» TASK OBJECTIVE:
For the entries that follow, retype exactly the lines from the one containing "Designer: The mutant" to the one containing "Interviewer: And L100Y", inclusive, and only those. Images stay out of the copy.
☆ ☆ ☆ ☆
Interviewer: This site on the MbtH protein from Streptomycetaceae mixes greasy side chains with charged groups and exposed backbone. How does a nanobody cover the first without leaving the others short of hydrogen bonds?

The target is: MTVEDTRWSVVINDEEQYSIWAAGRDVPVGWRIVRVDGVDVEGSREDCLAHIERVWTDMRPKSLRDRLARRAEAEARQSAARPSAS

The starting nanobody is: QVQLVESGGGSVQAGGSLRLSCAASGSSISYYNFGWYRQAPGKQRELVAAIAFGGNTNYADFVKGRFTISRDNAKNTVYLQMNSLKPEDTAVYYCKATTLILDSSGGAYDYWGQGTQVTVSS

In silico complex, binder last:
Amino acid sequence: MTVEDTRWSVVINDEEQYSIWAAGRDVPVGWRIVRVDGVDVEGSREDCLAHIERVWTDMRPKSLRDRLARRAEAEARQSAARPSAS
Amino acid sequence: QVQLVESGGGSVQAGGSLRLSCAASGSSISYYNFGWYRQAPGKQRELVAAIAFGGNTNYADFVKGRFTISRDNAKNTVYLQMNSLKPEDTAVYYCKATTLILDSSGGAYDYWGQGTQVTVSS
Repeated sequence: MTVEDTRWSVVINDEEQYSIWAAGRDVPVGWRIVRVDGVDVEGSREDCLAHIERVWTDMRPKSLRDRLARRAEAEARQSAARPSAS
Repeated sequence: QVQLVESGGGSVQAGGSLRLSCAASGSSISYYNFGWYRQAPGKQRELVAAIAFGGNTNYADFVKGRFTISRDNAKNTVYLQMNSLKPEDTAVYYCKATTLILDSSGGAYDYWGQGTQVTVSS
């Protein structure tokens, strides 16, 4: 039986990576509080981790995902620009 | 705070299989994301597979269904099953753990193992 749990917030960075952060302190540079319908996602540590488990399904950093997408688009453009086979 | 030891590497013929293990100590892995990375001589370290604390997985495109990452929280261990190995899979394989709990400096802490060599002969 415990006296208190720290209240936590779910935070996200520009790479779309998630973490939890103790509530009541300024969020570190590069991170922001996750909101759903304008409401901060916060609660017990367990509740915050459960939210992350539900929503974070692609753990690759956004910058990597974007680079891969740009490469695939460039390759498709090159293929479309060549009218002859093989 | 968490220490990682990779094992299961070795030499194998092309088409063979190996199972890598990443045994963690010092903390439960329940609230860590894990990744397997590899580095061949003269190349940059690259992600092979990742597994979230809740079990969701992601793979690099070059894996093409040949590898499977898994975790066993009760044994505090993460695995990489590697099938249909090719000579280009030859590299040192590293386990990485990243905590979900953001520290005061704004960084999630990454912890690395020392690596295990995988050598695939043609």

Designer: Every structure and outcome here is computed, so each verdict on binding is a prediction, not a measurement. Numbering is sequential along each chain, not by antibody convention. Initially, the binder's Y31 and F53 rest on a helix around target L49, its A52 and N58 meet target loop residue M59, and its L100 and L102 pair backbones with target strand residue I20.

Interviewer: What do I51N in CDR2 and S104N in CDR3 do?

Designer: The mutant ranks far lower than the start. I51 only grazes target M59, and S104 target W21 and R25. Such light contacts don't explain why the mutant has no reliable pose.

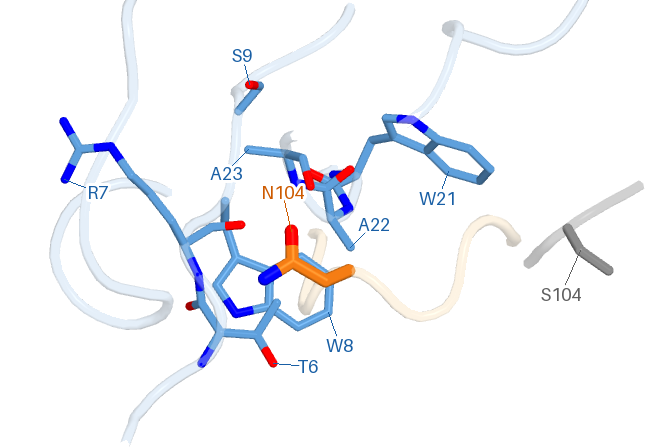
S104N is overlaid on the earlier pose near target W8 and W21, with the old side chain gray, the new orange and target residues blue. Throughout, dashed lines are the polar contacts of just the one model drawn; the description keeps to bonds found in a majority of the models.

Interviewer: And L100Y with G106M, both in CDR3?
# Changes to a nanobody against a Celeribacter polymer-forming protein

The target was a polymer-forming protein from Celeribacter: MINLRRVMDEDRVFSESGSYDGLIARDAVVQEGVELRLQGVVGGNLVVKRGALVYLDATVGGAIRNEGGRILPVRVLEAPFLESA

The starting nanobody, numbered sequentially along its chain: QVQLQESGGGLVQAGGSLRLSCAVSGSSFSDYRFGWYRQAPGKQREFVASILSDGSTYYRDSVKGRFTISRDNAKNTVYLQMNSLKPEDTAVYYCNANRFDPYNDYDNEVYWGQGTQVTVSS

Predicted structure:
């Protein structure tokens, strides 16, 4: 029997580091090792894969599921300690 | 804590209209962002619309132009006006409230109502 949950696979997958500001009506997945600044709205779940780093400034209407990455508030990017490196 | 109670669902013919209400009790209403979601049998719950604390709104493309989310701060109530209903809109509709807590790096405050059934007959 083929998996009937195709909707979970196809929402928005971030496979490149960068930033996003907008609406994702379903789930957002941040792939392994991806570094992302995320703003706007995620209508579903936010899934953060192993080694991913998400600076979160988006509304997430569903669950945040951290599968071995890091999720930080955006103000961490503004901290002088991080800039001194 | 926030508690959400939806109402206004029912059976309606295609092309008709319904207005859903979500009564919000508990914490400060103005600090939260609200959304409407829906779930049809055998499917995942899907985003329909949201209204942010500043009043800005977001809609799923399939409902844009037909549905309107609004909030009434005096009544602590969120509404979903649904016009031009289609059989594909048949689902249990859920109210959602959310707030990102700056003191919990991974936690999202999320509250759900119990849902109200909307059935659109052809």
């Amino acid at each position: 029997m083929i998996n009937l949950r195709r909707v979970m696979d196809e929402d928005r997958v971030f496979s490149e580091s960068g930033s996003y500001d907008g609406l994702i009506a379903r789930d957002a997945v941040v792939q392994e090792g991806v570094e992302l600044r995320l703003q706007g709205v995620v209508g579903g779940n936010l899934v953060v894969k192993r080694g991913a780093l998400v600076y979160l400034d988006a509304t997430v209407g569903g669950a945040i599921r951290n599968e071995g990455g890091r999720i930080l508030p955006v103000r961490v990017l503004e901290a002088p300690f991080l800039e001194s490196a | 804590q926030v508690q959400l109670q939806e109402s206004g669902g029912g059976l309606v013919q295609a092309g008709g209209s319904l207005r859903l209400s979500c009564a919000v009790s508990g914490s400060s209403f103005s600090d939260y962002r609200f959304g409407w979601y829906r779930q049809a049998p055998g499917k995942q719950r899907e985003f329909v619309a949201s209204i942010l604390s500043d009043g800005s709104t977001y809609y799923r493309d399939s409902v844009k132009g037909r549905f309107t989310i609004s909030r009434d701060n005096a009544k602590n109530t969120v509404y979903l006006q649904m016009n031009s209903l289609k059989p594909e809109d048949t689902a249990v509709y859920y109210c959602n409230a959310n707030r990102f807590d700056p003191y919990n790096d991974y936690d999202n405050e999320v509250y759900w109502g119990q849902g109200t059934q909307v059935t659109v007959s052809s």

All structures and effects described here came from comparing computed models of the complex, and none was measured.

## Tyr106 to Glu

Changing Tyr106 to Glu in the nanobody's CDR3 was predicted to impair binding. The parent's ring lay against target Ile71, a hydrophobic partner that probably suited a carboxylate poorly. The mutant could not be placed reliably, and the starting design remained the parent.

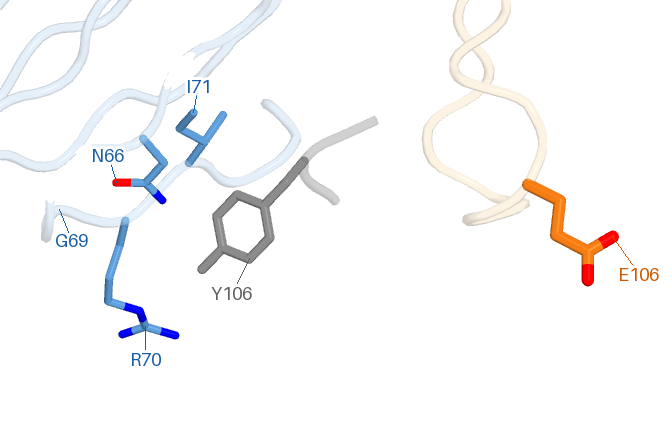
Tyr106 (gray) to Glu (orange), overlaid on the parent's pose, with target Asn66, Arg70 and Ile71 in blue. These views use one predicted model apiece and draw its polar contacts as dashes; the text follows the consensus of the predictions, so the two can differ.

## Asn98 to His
☆ ☆ ☆ ☆
» OUTPUT OF THE TASK:
Designer: The mutant ranks far lower than the start. I51 only grazes target M59, and S104 target W21 and R25. Such light contacts don't explain why the mutant has no reliable pose.

S104N is overlaid on the earlier pose near target W8 and W21, with the old side chain gray, the new orange and target residues blue. Throughout, dashed lines are the polar contacts of just the one model drawn; the description keeps to bonds found in a majority of the models.

Interviewer: And L100Y with G106M, both in CDR3?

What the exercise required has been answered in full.